Brussels won’t budge
SIR – Is it any wonder that senior Whitehall sources accuse the EU negotiators of intransigence, when they misunderstand the EU’S position?
Your report (August 6), “No-deal Brexit ‘will break EU’S own laws’,” quotes a phrase from Article 8 of the Lisbon Treaty: “a special relationship … founded on the values of the Union”. These values are not negotiable; they are enshrined in EU laws and regulations. Mike Hames
Cradley, Herefordshire
SIR – It is increasingly obvious that obdurate Remainers are manipulating the Brexit negotiations, as they have been from the beginning. If and when the EU agrees to an even more unfavourable version of the Chequers proposals, this will doubtless be presented as an achievement: Theresa May and her team will have saved us from “crashing out” without a deal.
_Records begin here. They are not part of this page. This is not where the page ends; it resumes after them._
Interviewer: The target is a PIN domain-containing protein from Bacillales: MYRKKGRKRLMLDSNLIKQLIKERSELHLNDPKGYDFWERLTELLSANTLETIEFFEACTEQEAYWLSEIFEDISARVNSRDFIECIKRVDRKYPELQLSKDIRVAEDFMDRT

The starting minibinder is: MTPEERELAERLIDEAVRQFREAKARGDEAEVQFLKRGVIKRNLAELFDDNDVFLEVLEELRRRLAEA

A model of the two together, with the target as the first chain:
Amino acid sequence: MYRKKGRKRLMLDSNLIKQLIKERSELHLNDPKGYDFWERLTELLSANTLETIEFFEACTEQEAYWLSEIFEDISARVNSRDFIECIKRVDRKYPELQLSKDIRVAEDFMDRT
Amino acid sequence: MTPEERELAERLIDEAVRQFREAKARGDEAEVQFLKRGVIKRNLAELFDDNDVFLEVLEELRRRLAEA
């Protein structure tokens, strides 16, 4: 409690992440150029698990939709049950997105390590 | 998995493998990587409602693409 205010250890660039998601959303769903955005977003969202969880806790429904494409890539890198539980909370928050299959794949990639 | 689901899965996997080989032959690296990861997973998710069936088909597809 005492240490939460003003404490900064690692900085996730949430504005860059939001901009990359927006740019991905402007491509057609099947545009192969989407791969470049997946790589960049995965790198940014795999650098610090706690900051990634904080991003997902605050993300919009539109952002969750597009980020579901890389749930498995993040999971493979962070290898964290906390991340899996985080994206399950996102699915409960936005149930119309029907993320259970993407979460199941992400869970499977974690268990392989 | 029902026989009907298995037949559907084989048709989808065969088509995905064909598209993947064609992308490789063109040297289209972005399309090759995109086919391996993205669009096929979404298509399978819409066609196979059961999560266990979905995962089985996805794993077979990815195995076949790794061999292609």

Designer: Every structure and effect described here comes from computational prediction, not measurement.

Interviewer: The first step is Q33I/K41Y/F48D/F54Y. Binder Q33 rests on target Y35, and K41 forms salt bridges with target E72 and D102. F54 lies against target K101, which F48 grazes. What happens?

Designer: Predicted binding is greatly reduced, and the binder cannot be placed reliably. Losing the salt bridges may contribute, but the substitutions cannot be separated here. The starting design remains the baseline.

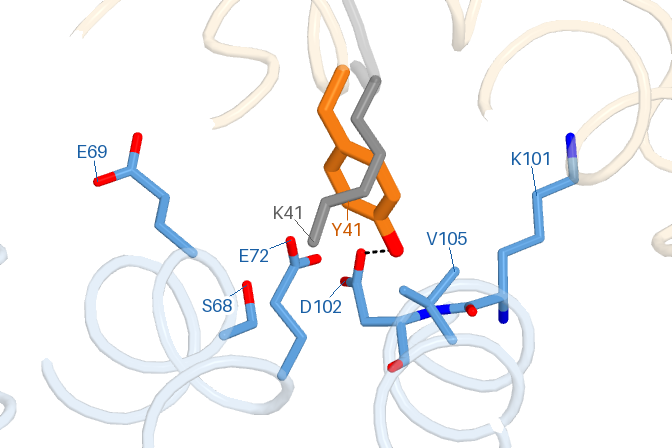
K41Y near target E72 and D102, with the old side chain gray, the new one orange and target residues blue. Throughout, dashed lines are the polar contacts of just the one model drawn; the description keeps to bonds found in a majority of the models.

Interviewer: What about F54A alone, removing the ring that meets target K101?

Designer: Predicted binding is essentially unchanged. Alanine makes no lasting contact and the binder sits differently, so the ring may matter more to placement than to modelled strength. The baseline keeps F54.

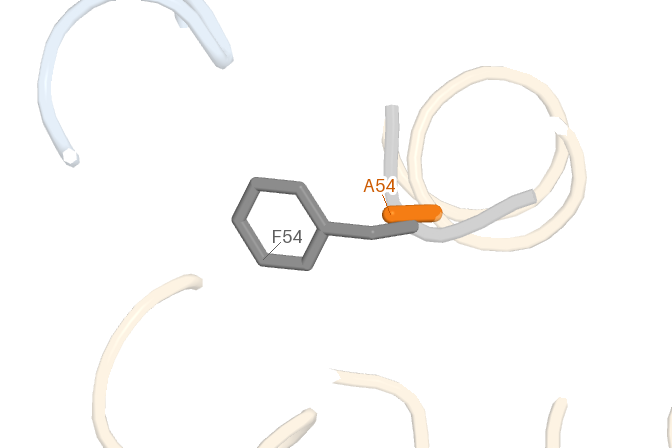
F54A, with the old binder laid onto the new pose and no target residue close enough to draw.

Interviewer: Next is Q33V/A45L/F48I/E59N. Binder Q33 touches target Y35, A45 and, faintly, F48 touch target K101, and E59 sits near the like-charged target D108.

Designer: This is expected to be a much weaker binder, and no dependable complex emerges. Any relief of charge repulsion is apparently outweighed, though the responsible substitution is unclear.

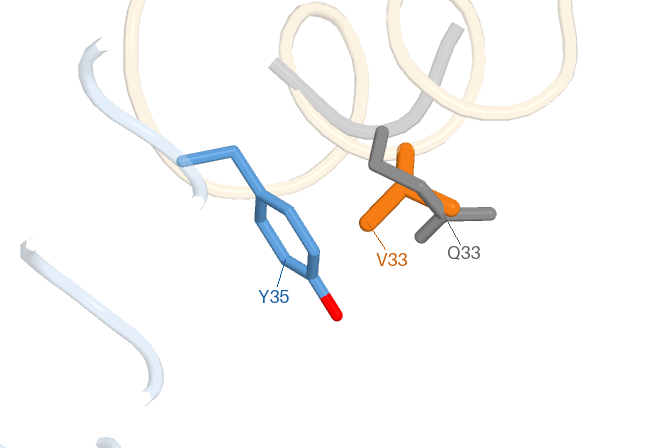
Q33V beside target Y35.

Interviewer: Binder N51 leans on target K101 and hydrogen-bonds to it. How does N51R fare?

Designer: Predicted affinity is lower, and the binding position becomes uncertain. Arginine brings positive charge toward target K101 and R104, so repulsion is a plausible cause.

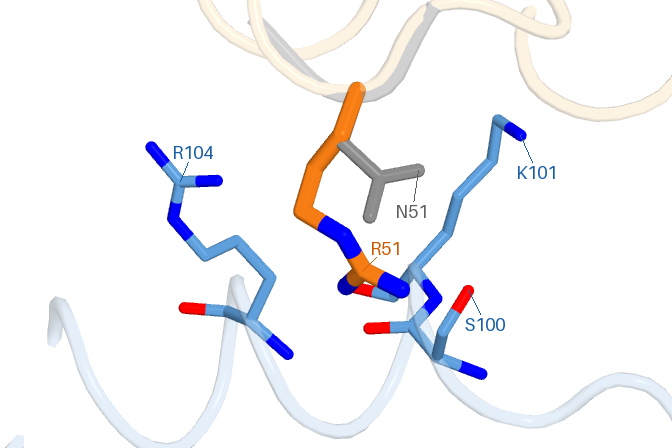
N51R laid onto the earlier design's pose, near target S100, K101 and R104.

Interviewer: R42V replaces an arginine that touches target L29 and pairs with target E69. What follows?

When will leading Brexiteers start to spell out what would be involved if we operated under World Trade Organisation rules? I seem to remember being told during the referendum campaign that if there was no satisfactory outcome to negotiations and we switched to WTO rules we would still be better off – even in financial terms – than if we voted Remain. There needs to be a counter-offensive to Project Fear. Who will mount it? Hilda Ford
Corsham, Wiltshire
SIR – Our ministers moan that a no-deal Brexit is contrary to the EU’S own laws.
We don’t want a deal with the EU; we voted to leave it. We voted to have the freedom to make deals with friends and neutrals, and ignore the hostile powers in Brussels. Let us not fall into the trap of selling our friends and buying our enemies. Nick Martinek
Huddersfield, West Yorkshire
SIR – Liam Fox says the “theological obsession of the unelected” in Brussels is standing in the way of a deal being agreed (report, August 6).
Am I alone in regretting the increasing and ignorant use by politicians and the media of theological as a pejorative word? Do they mean ideological – or maybe political?